(Items listed in a dataset)

----------------

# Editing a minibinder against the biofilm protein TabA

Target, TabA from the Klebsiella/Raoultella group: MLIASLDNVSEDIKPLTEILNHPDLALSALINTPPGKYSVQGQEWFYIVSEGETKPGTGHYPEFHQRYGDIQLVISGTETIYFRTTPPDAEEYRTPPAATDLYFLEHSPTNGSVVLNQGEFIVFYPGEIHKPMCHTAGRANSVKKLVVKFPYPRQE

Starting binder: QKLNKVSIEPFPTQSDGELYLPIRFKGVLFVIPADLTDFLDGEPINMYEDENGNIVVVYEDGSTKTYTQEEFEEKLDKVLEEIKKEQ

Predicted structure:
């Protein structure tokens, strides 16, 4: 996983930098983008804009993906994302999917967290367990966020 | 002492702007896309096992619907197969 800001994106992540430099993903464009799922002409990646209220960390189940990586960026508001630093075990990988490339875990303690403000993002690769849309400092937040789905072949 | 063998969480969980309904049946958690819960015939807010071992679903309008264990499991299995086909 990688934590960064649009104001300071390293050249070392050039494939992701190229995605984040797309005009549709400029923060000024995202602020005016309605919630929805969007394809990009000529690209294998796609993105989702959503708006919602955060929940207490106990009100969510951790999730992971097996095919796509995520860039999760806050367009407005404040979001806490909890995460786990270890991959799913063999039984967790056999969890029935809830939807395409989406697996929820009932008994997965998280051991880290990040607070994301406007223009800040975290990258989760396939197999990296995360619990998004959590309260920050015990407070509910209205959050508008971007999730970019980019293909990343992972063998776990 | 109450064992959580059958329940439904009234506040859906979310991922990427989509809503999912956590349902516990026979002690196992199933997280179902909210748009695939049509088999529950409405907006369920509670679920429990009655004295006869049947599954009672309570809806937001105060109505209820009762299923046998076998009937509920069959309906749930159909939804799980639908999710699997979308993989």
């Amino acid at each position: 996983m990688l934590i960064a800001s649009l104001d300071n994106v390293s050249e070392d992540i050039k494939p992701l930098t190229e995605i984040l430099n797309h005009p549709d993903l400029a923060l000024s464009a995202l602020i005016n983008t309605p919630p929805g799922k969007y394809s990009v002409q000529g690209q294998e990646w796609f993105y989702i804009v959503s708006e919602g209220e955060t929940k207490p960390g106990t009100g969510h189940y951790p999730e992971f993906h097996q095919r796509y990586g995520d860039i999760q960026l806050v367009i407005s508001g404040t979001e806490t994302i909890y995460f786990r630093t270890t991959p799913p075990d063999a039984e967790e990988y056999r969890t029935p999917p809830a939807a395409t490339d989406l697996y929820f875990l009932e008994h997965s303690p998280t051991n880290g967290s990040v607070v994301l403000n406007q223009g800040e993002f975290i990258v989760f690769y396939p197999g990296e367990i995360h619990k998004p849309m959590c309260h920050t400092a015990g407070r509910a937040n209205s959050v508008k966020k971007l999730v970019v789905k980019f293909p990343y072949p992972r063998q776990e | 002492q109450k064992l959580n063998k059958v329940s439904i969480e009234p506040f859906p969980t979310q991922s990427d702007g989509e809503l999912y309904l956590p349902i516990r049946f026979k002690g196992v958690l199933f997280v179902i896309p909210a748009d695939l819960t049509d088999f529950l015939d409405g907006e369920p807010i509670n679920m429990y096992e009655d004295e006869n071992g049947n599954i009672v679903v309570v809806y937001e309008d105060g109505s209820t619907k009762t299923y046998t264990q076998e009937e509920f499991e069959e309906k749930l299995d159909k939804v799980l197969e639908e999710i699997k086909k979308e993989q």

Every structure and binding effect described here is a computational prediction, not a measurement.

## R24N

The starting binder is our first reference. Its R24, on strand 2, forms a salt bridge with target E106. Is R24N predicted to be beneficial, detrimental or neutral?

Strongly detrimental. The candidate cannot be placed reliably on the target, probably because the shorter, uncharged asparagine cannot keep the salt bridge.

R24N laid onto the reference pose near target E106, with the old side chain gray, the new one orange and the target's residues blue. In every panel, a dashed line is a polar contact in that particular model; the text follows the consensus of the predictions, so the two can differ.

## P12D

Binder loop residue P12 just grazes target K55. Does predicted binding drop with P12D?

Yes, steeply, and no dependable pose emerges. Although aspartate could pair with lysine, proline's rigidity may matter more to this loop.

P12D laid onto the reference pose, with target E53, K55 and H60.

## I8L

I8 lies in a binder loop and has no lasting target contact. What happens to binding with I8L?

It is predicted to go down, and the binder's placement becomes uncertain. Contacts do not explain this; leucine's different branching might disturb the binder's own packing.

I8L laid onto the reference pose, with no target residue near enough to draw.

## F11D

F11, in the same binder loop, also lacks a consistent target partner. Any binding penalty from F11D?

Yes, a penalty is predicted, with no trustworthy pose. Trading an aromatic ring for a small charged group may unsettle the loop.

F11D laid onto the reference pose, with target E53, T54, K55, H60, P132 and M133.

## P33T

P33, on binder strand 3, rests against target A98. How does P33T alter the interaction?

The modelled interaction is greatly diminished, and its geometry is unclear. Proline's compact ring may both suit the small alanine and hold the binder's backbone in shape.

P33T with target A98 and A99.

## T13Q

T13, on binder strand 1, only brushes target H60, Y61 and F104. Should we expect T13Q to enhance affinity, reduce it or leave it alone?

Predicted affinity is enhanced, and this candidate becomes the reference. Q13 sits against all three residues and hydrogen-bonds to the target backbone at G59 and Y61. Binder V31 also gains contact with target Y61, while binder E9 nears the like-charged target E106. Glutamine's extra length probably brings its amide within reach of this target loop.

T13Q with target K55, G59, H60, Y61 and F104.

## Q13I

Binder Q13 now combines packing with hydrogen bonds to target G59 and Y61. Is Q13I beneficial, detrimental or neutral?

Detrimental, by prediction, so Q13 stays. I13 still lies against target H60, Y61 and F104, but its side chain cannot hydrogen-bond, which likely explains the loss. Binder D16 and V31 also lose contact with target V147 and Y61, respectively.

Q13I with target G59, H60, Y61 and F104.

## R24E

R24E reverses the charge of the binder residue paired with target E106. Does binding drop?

----------------

TASK BRIEF | For this exercise, output the entries above exactly as written.

SOLUTION FOR THIS TASK |
# Editing a minibinder against the biofilm protein TabA

Target, TabA from the Klebsiella/Raoultella group: MLIASLDNVSEDIKPLTEILNHPDLALSALINTPPGKYSVQGQEWFYIVSEGETKPGTGHYPEFHQRYGDIQLVISGTETIYFRTTPPDAEEYRTPPAATDLYFLEHSPTNGSVVLNQGEFIVFYPGEIHKPMCHTAGRANSVKKLVVKFPYPRQE

Starting binder: QKLNKVSIEPFPTQSDGELYLPIRFKGVLFVIPADLTDFLDGEPINMYEDENGNIVVVYEDGSTKTYTQEEFEEKLDKVLEEIKKEQ

Predicted structure:
């Protein structure tokens, strides 16, 4: 996983930098983008804009993906994302999917967290367990966020 | 002492702007896309096992619907197969 800001994106992540430099993903464009799922002409990646209220960390189940990586960026508001630093075990990988490339875990303690403000993002690769849309400092937040789905072949 | 063998969480969980309904049946958690819960015939807010071992679903309008264990499991299995086909 990688934590960064649009104001300071390293050249070392050039494939992701190229995605984040797309005009549709400029923060000024995202602020005016309605919630929805969007394809990009000529690209294998796609993105989702959503708006919602955060929940207490106990009100969510951790999730992971097996095919796509995520860039999760806050367009407005404040979001806490909890995460786990270890991959799913063999039984967790056999969890029935809830939807395409989406697996929820009932008994997965998280051991880290990040607070994301406007223009800040975290990258989760396939197999990296995360619990998004959590309260920050015990407070509910209205959050508008971007999730970019980019293909990343992972063998776990 | 109450064992959580059958329940439904009234506040859906979310991922990427989509809503999912956590349902516990026979002690196992199933997280179902909210748009695939049509088999529950409405907006369920509670679920429990009655004295006869049947599954009672309570809806937001105060109505209820009762299923046998076998009937509920069959309906749930159909939804799980639908999710699997979308993989």
């Amino acid at each position: 996983m990688l934590i960064a800001s649009l104001d300071n994106v390293s050249e070392d992540i050039k494939p992701l930098t190229e995605i984040l430099n797309h005009p549709d993903l400029a923060l000024s464009a995202l602020i005016n983008t309605p919630p929805g799922k969007y394809s990009v002409q000529g690209q294998e990646w796609f993105y989702i804009v959503s708006e919602g209220e955060t929940k207490p960390g106990t009100g969510h189940y951790p999730e992971f993906h097996q095919r796509y990586g995520d860039i999760q960026l806050v367009i407005s508001g404040t979001e806490t994302i909890y995460f786990r630093t270890t991959p799913p075990d063999a039984e967790e990988y056999r969890t029935p999917p809830a939807a395409t490339d989406l697996y929820f875990l009932e008994h997965s303690p998280t051991n880290g967290s990040v607070v994301l403000n406007q223009g800040e993002f975290i990258v989760f690769y396939p197999g990296e367990i995360h619990k998004p849309m959590c309260h920050t400092a015990g407070r509910a937040n209205s959050v508008k966020k971007l999730v970019v789905k980019f293909p990343y072949p992972r063998q776990e | 002492q109450k064992l959580n063998k059958v329940s439904i969480e009234p506040f859906p969980t979310q991922s990427d702007g989509e809503l999912y309904l956590p349902i516990r049946f026979k002690g196992v958690l199933f997280v179902i896309p909210a748009d695939l819960t049509d088999f529950l015939d409405g907006e369920p807010i509670n679920m429990y096992e009655d004295e006869n071992g049947n599954i009672v679903v309570v809806y937001e309008d105060g109505s209820t619907k009762t299923y046998t264990q076998e009937e509920f499991e069959e309906k749930l299995d159909k939804v799980l197969e639908e999710i699997k086909k979308e993989q």

Every structure and binding effect described here is a computational prediction, not a measurement.

## R24N

The starting binder is our first reference. Its R24, on strand 2, forms a salt bridge with target E106. Is R24N predicted to be beneficial, detrimental or neutral?

Strongly detrimental. The candidate cannot be placed reliably on the target, probably because the shorter, uncharged asparagine cannot keep the salt bridge.

R24N laid onto the reference pose near target E106, with the old side chain gray, the new one orange and the target's residues blue. In every panel, a dashed line is a polar contact in that particular model; the text follows the consensus of the predictions, so the two can differ.

## P12D

Binder loop residue P12 just grazes target K55. Does predicted binding drop with P12D?

Yes, steeply, and no dependable pose emerges. Although aspartate could pair with lysine, proline's rigidity may matter more to this loop.

P12D laid onto the reference pose, with target E53, K55 and H60.

## I8L

I8 lies in a binder loop and has no lasting target contact. What happens to binding with I8L?

It is predicted to go down, and the binder's placement becomes uncertain. Contacts do not explain this; leucine's different branching might disturb the binder's own packing.

I8L laid onto the reference pose, with no target residue near enough to draw.

## F11D

F11, in the same binder loop, also lacks a consistent target partner. Any binding penalty from F11D?

Yes, a penalty is predicted, with no trustworthy pose. Trading an aromatic ring for a small charged group may unsettle the loop.

F11D laid onto the reference pose, with target E53, T54, K55, H60, P132 and M133.

## P33T

P33, on binder strand 3, rests against target A98. How does P33T alter the interaction?

The modelled interaction is greatly diminished, and its geometry is unclear. Proline's compact ring may both suit the small alanine and hold the binder's backbone in shape.

P33T with target A98 and A99.

## T13Q

T13, on binder strand 1, only brushes target H60, Y61 and F104. Should we expect T13Q to enhance affinity, reduce it or leave it alone?

Predicted affinity is enhanced, and this candidate becomes the reference. Q13 sits against all three residues and hydrogen-bonds to the target backbone at G59 and Y61. Binder V31 also gains contact with target Y61, while binder E9 nears the like-charged target E106. Glutamine's extra length probably brings its amide within reach of this target loop.

T13Q with target K55, G59, H60, Y61 and F104.

## Q13I

Binder Q13 now combines packing with hydrogen bonds to target G59 and Y61. Is Q13I beneficial, detrimental or neutral?

Detrimental, by prediction, so Q13 stays. I13 still lies against target H60, Y61 and F104, but its side chain cannot hydrogen-bond, which likely explains the loss. Binder D16 and V31 also lose contact with target V147 and Y61, respectively.

Q13I with target G59, H60, Y61 and F104.

## R24E

R24E reverses the charge of the binder residue paired with target E106. Does binding drop?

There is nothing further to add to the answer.